» **Goal of the exercise**:
Task for the records below: copy exactly from the first line on, stopping once the line with "L16P with target Thr62 and Leu66." is copied, and leave out the pictures.

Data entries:
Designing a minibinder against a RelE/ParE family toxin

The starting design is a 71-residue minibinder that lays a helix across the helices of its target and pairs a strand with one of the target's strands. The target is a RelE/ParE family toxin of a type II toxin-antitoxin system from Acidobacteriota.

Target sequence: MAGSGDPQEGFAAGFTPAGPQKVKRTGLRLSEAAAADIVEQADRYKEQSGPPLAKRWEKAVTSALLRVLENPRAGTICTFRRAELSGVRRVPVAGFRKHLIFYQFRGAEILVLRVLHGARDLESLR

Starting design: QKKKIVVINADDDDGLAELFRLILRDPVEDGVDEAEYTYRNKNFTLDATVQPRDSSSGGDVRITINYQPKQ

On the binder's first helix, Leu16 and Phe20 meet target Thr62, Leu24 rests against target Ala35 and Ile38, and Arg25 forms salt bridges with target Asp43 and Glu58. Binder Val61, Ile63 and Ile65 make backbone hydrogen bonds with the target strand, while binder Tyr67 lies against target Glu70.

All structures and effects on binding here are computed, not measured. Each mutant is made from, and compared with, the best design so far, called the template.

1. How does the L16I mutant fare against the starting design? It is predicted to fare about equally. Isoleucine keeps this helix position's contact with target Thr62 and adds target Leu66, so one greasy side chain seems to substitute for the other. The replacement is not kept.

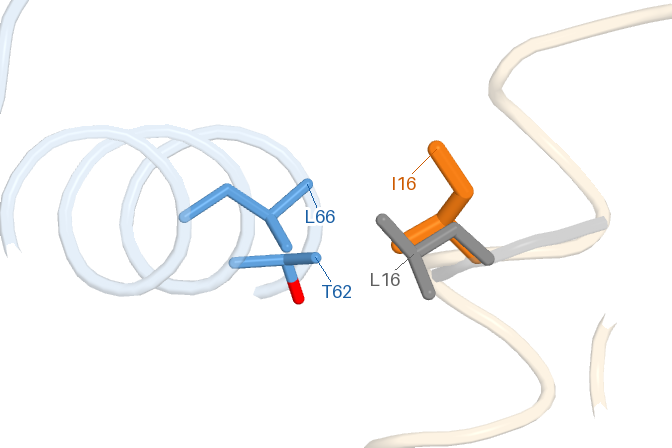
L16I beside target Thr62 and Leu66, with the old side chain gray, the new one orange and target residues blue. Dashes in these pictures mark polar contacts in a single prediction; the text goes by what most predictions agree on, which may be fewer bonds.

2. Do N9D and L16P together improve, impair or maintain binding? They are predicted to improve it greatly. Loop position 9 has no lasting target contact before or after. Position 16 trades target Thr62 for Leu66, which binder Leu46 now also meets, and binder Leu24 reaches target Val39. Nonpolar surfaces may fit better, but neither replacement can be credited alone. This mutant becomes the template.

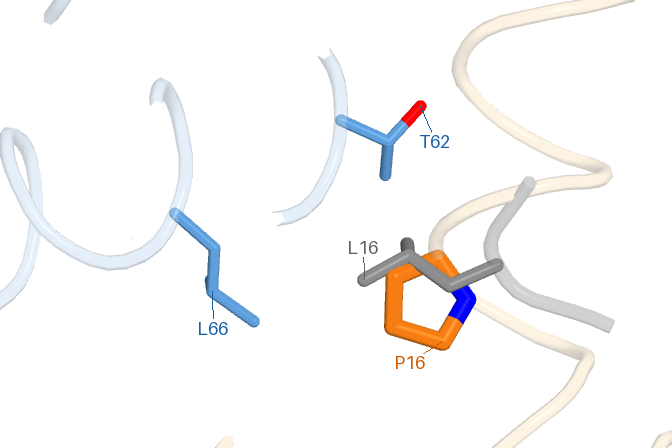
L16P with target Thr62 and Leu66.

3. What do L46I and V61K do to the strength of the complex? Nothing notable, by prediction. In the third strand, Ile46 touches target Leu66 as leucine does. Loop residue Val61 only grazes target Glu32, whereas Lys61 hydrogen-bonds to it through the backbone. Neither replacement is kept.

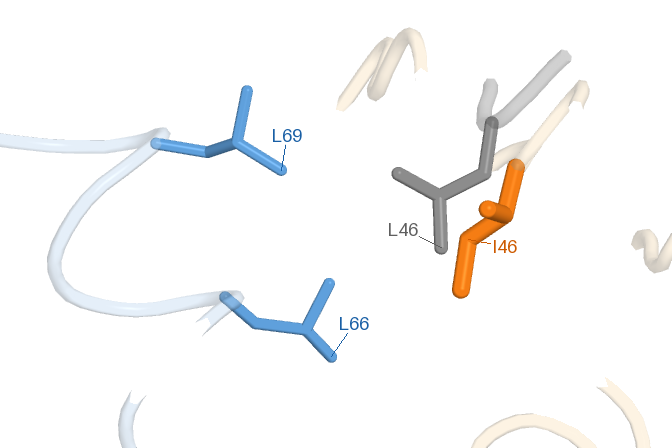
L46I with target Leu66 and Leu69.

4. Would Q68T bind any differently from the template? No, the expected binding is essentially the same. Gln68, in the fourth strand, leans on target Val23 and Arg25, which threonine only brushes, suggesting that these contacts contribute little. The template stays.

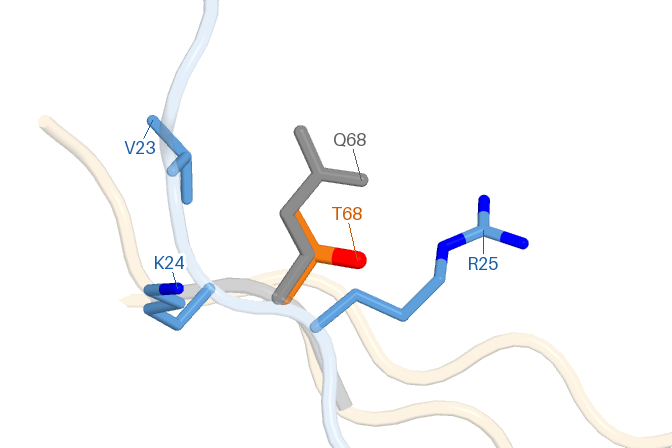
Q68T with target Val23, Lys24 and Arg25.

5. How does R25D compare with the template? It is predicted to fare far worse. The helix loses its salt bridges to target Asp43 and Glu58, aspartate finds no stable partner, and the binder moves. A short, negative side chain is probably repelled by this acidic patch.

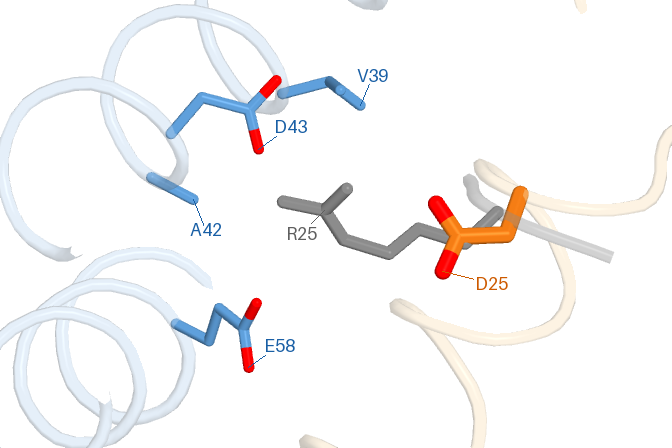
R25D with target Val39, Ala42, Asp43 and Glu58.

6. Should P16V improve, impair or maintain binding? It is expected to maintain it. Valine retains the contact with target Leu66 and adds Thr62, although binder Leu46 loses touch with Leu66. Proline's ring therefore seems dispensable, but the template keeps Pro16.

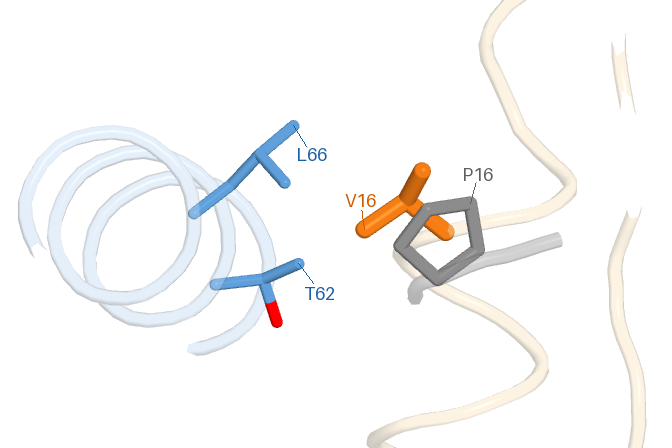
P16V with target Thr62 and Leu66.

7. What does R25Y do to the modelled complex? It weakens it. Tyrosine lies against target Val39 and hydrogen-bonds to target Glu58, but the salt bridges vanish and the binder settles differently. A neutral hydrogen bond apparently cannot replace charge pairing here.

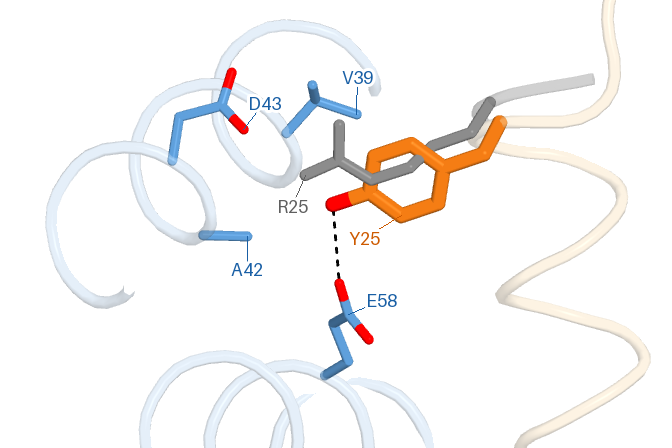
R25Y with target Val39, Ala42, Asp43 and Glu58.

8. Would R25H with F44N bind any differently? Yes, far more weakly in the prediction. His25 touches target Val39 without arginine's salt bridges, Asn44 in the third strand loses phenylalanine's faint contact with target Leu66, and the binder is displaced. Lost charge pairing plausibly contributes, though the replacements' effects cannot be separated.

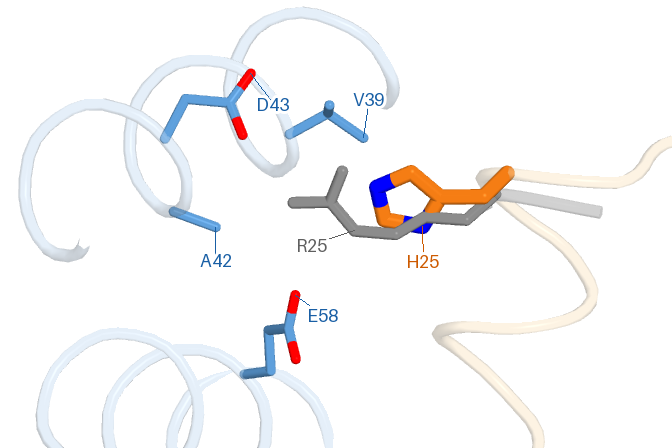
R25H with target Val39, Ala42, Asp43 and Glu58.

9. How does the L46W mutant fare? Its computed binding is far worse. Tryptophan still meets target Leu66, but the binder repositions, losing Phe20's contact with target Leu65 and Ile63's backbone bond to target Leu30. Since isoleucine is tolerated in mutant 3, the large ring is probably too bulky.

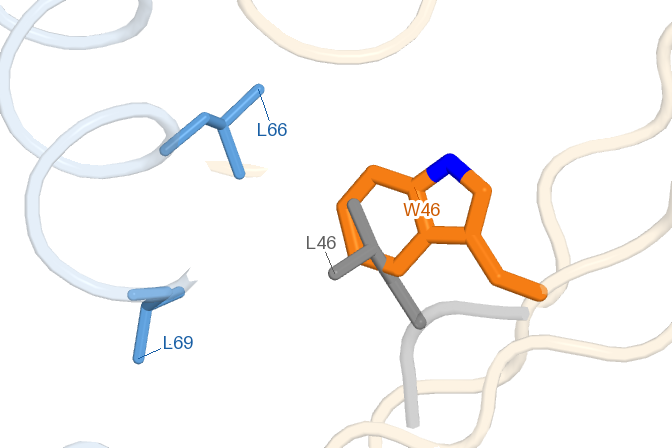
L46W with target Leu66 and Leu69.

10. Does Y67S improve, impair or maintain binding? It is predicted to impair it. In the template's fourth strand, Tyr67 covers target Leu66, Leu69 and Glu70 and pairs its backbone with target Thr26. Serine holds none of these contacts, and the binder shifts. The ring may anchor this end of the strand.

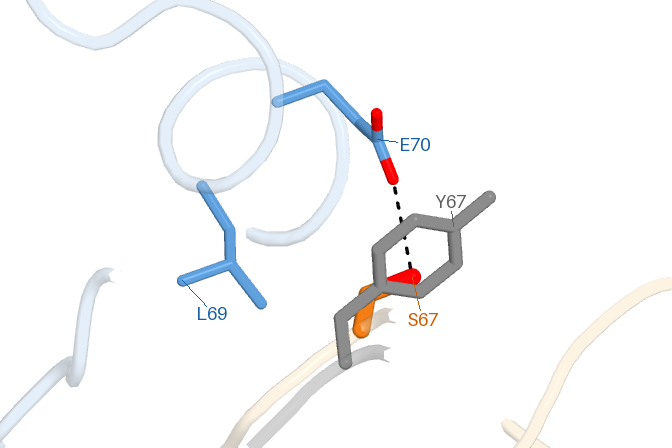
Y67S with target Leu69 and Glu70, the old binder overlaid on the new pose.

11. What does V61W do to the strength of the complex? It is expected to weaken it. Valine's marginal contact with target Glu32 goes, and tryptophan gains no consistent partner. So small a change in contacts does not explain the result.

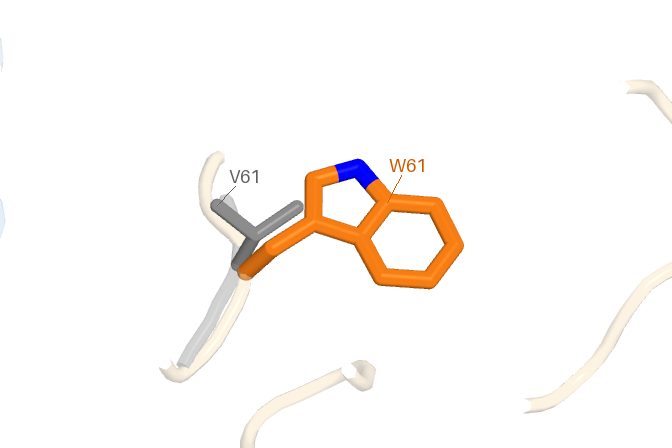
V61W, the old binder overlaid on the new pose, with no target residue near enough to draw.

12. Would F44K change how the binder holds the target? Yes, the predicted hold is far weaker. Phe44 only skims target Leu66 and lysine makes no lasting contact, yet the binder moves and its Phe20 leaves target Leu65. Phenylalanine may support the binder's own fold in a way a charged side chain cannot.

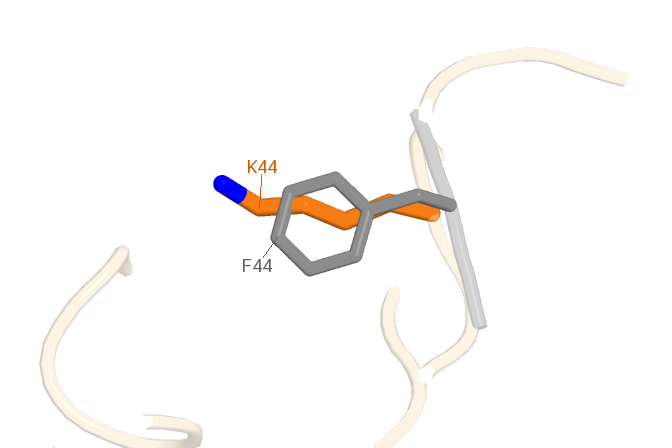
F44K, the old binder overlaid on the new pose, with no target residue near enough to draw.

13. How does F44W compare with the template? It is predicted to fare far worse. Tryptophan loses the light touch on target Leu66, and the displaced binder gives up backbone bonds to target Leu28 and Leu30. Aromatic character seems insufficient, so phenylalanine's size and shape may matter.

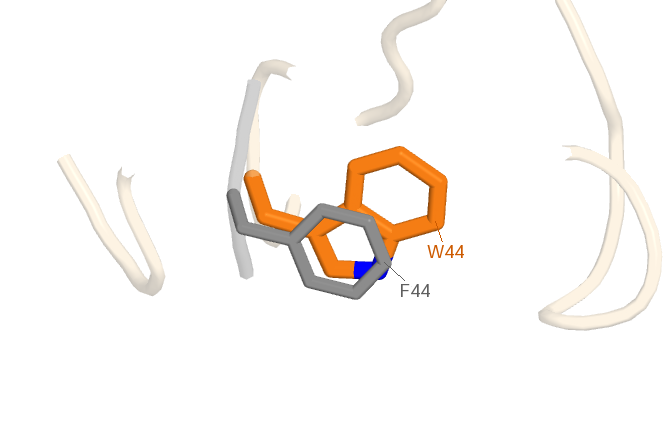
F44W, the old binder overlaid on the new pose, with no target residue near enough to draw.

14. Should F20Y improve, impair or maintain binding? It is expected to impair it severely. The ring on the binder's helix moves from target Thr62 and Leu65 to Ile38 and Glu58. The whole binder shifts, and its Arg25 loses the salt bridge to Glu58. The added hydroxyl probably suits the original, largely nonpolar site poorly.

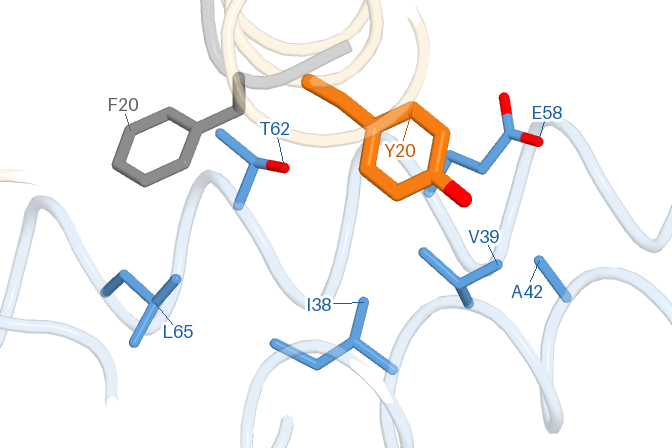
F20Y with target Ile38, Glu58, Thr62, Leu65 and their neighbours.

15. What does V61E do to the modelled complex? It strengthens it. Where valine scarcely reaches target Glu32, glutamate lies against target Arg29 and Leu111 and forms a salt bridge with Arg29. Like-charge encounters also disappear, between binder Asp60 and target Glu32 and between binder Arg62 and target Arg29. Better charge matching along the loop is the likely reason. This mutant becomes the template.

» **Solution for this problem**:
Designing a minibinder against a RelE/ParE family toxin

The starting design is a 71-residue minibinder that lays a helix across the helices of its target and pairs a strand with one of the target's strands. The target is a RelE/ParE family toxin of a type II toxin-antitoxin system from Acidobacteriota.

Target sequence: MAGSGDPQEGFAAGFTPAGPQKVKRTGLRLSEAAAADIVEQADRYKEQSGPPLAKRWEKAVTSALLRVLENPRAGTICTFRRAELSGVRRVPVAGFRKHLIFYQFRGAEILVLRVLHGARDLESLR

Starting design: QKKKIVVINADDDDGLAELFRLILRDPVEDGVDEAEYTYRNKNFTLDATVQPRDSSSGGDVRITINYQPKQ

On the binder's first helix, Leu16 and Phe20 meet target Thr62, Leu24 rests against target Ala35 and Ile38, and Arg25 forms salt bridges with target Asp43 and Glu58. Binder Val61, Ile63 and Ile65 make backbone hydrogen bonds with the target strand, while binder Tyr67 lies against target Glu70.

All structures and effects on binding here are computed, not measured. Each mutant is made from, and compared with, the best design so far, called the template.

1. How does the L16I mutant fare against the starting design? It is predicted to fare about equally. Isoleucine keeps this helix position's contact with target Thr62 and adds target Leu66, so one greasy side chain seems to substitute for the other. The replacement is not kept.

L16I beside target Thr62 and Leu66, with the old side chain gray, the new one orange and target residues blue. Dashes in these pictures mark polar contacts in a single prediction; the text goes by what most predictions agree on, which may be fewer bonds.

2. Do N9D and L16P together improve, impair or maintain binding? They are predicted to improve it greatly. Loop position 9 has no lasting target contact before or after. Position 16 trades target Thr62 for Leu66, which binder Leu46 now also meets, and binder Leu24 reaches target Val39. Nonpolar surfaces may fit better, but neither replacement can be credited alone. This mutant becomes the template.

L16P with target Thr62 and Leu66.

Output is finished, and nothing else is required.